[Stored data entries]
╔══
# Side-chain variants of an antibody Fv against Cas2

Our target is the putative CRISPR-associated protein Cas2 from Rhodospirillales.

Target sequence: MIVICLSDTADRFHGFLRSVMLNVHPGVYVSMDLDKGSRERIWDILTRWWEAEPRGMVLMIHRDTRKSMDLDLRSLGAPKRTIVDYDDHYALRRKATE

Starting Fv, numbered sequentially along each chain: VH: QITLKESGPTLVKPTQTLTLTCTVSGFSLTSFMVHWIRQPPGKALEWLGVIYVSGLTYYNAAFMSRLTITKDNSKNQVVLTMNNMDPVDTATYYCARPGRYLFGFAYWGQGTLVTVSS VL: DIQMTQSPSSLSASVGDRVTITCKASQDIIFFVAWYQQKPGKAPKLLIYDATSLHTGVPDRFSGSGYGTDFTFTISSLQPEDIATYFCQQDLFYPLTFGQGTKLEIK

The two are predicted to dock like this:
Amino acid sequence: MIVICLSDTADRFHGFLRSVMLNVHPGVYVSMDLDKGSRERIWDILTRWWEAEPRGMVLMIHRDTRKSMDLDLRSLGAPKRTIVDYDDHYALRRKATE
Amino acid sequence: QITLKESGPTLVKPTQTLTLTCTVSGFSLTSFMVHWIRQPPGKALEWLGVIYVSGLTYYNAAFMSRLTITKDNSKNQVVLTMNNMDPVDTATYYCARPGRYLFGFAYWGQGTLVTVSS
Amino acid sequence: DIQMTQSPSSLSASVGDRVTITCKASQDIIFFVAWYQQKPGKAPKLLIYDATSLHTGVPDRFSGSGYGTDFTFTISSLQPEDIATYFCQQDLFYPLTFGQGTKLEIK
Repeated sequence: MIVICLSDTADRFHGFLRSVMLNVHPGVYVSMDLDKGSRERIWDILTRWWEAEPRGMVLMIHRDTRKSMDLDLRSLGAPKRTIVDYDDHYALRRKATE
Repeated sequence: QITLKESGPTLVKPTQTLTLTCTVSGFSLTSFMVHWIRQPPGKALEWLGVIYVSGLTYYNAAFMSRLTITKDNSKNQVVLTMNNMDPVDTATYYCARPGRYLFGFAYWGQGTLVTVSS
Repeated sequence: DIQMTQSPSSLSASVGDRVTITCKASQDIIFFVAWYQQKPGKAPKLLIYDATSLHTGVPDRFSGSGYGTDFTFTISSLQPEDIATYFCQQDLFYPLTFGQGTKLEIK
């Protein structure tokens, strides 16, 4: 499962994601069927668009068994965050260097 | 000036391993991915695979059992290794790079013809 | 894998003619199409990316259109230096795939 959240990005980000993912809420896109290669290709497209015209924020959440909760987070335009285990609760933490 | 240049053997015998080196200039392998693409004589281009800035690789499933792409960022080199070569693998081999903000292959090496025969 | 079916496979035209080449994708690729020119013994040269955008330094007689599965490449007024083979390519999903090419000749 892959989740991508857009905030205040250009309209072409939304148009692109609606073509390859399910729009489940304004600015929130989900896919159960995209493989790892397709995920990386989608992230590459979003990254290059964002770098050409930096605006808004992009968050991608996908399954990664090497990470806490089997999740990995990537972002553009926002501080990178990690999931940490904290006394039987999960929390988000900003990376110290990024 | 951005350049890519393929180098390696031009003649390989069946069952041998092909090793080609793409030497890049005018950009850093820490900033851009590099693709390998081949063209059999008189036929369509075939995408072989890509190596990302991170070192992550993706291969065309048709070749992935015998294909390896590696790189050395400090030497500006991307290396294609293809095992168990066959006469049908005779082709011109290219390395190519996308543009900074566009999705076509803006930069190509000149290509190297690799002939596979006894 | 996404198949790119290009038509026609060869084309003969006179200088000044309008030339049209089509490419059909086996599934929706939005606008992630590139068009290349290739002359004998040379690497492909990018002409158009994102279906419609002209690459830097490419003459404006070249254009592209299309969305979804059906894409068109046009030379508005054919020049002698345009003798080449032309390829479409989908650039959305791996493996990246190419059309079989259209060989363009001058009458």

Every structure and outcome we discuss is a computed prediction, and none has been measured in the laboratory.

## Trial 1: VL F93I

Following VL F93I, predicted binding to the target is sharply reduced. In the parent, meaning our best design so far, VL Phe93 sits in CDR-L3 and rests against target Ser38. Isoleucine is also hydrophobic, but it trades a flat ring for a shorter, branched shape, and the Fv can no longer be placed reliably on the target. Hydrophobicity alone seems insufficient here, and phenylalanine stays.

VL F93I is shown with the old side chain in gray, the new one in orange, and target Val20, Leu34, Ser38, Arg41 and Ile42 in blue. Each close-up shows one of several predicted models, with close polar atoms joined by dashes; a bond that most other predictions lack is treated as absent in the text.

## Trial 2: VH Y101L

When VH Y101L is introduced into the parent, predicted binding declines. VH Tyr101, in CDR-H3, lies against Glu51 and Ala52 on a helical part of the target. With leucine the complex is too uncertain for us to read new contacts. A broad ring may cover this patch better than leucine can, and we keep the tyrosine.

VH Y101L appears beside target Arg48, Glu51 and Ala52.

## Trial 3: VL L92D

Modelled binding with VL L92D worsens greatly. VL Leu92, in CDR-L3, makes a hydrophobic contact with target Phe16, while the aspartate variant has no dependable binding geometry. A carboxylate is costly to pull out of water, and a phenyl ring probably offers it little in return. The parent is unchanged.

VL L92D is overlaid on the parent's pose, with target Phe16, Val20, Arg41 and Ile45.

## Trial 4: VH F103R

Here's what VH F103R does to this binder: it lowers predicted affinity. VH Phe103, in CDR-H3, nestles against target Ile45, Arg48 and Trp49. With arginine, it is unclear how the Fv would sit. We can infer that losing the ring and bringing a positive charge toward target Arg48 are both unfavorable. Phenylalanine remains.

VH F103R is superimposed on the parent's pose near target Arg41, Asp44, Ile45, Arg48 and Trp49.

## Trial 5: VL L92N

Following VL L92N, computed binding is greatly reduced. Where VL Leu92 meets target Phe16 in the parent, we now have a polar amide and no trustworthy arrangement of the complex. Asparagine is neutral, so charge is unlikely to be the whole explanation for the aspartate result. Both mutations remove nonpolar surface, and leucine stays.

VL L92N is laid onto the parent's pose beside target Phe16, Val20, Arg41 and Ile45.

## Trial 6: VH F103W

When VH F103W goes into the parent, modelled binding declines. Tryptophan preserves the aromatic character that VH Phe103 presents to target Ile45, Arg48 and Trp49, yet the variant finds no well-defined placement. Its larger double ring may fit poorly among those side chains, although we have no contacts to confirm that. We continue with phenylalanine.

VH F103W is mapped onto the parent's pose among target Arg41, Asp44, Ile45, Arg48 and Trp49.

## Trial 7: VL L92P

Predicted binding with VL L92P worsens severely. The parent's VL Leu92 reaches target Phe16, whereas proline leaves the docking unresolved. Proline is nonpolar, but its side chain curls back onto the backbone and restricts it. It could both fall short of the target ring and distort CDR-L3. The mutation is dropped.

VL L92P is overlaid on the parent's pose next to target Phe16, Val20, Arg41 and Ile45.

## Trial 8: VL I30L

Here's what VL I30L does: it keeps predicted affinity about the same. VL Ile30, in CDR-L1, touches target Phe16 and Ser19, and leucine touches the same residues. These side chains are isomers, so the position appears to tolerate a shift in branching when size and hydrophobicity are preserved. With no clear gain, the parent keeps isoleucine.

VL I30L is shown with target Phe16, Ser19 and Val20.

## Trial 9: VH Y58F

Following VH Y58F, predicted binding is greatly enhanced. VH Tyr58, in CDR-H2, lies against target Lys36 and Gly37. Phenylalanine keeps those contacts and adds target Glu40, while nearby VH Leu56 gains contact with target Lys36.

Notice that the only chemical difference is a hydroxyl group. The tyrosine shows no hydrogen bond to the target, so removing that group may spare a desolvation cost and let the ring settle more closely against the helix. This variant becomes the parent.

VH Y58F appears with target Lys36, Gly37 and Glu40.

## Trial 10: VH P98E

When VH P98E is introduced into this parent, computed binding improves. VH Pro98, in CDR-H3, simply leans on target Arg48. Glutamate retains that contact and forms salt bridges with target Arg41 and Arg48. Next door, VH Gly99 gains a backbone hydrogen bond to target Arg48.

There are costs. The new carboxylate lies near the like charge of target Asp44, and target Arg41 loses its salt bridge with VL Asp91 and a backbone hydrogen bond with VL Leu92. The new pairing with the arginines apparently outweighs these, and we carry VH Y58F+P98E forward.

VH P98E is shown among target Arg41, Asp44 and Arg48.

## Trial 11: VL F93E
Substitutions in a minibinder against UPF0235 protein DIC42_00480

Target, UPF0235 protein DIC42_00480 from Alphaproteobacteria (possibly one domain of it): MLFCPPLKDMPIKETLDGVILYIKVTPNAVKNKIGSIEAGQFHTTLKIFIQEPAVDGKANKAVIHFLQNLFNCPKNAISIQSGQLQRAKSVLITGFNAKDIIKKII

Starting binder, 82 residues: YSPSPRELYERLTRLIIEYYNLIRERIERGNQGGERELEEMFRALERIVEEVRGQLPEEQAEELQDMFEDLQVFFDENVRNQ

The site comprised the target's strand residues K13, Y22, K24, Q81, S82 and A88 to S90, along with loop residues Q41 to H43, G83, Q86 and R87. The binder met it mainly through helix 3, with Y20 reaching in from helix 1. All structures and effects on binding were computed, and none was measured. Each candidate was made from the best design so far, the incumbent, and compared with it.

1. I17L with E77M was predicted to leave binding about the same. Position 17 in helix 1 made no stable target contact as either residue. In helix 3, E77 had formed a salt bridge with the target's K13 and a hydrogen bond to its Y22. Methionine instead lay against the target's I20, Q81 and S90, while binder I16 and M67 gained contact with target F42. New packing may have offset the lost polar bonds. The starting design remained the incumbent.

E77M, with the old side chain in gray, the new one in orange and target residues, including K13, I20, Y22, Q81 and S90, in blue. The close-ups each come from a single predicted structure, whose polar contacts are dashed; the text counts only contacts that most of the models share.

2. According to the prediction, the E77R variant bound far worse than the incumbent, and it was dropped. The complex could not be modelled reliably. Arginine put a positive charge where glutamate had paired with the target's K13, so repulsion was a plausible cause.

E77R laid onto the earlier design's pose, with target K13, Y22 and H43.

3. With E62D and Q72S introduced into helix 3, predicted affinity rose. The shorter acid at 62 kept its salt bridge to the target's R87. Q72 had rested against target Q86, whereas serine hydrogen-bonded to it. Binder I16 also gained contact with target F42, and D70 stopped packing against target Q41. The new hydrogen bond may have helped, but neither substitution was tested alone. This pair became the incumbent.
╚══
Determine the number of lines in the data above that include the word "Repeated", then answer with that number alone.

Finished task
3